Tanto éxito tuvo esta refutación de los modelos clásicos, que no sólo sus sostenedores ganaron los premios Nobel de Economía de los años 2002, 2017 y 2019, sino que ya hay más de 400 unidades estatales de Ciencias del Comportamiento en todo el mundo (Argentina tiene una desde Julio de 2021). Estos equipos tratan de sistematizar esas decisiones rápidas e instintivas, para formular políticas públicas que respondan a cómo pensamos en realidad, más que a cómo “pensamos que pensamos”. Es decir, ver qué sucede desde un punto de vista práctico para tratar de mejorar nuestros comportamientos, fuera de toda teorización de cómo deberíamos actuar si nos castigan o nos dan incentivos económicos.

Por ejemplo, en el caso del “efecto espectador” en vez de promover la indignación general sobre lo mala que es la gente, el Estado puede advertir y hacer conocer que este efecto existe, para estar atentos y tomar la responsabilidad de actuar si algo pasa y no esperar a que otro intervenga. Y si somos víctimas, no gritar pidiendo ayuda en general sino señalar a alguien para que se sienta interpelado a darnos una mano. 

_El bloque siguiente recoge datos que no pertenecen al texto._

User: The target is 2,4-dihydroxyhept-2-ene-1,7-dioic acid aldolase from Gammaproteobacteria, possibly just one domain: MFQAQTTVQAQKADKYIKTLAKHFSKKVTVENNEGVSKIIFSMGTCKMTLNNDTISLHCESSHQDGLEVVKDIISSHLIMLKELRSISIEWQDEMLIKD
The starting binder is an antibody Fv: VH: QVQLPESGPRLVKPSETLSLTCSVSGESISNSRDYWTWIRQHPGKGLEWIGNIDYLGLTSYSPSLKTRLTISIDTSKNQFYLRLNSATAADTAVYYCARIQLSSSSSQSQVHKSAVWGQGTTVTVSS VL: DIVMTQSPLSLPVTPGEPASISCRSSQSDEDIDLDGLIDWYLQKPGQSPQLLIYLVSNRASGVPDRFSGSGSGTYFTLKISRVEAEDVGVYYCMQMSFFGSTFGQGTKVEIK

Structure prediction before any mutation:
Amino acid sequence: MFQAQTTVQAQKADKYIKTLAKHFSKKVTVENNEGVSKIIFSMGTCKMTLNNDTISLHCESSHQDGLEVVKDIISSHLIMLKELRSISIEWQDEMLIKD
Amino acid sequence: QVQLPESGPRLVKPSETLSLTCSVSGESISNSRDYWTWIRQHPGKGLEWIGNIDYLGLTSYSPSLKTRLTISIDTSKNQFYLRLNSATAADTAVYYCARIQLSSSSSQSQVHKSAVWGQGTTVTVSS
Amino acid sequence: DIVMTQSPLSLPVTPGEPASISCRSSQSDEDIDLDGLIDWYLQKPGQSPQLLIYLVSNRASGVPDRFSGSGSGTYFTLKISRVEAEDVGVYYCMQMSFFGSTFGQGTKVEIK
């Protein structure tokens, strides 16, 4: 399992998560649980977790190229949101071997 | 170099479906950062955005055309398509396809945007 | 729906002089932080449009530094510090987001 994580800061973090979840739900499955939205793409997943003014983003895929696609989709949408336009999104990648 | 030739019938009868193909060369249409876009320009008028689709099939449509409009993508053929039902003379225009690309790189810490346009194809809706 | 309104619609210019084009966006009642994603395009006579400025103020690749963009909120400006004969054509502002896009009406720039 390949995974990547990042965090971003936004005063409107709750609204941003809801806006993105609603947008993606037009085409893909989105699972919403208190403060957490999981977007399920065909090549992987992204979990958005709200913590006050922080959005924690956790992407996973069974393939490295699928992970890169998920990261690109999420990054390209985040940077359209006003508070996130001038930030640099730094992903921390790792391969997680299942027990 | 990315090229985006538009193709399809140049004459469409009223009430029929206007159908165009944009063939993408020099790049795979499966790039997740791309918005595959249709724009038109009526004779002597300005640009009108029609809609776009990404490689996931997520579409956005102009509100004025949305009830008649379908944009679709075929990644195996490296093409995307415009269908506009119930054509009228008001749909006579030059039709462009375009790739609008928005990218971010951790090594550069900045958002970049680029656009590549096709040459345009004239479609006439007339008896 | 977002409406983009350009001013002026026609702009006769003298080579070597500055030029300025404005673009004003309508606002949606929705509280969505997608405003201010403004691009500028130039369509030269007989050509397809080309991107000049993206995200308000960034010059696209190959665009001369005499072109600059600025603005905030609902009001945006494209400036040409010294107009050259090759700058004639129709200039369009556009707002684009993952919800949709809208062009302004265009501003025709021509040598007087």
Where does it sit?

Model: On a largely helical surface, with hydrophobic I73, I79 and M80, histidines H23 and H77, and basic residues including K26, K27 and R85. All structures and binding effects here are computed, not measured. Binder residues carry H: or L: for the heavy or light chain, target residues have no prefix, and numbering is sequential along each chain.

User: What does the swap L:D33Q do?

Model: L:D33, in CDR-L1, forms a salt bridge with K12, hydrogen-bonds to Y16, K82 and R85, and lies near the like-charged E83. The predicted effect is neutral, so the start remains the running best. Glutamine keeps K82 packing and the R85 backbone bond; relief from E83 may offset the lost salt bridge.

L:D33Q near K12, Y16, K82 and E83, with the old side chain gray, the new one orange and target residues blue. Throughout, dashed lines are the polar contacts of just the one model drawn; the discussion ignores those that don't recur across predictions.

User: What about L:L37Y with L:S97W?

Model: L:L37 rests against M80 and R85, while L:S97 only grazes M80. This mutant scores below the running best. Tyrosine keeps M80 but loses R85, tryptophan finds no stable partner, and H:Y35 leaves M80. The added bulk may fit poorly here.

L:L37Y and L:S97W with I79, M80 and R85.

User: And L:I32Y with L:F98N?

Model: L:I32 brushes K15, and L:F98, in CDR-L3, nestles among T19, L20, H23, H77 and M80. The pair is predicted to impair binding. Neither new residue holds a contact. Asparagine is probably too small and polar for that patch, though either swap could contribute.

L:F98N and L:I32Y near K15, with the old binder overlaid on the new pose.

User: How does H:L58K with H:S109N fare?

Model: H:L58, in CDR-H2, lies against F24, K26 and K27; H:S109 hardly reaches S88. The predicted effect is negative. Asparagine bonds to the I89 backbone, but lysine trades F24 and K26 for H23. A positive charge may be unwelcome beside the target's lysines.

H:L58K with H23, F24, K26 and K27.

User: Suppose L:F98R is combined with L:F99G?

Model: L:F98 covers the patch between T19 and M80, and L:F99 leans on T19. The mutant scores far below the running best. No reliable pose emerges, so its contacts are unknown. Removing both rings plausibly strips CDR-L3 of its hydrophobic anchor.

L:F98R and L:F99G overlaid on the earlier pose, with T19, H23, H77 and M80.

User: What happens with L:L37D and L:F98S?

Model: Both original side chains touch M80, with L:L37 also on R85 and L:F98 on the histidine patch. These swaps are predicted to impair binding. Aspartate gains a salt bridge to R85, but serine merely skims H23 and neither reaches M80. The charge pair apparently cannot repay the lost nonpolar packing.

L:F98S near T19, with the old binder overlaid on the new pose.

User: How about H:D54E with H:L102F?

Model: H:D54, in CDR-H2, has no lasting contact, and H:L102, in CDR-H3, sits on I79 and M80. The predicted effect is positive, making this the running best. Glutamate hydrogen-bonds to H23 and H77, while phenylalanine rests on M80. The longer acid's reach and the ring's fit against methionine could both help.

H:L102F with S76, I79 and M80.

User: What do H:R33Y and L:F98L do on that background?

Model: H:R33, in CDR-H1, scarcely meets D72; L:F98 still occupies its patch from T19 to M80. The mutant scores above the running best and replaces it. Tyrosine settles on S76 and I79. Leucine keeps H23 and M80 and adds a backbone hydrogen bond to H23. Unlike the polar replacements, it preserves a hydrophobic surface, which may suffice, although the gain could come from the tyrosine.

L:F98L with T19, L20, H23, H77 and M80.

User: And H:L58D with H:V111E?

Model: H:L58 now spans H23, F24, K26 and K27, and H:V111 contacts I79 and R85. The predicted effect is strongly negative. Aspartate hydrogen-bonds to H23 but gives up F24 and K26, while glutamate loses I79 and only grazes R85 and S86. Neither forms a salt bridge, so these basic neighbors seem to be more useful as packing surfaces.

Pero tengámoslo presente: siempre debemos sobreponernos a nuestra reacción automática, y acudir en auxilio de quien nos necesita. Eli Wiesel, pensador estadounidense, y profesor de Boston University, Premio Nobel de la Paz de 1986, sobreviviente de los campos de concentración nazi, ha dicho: “Lo que más duele a la víctima no es la crueldad del opresor, sino el silencio del espectador”.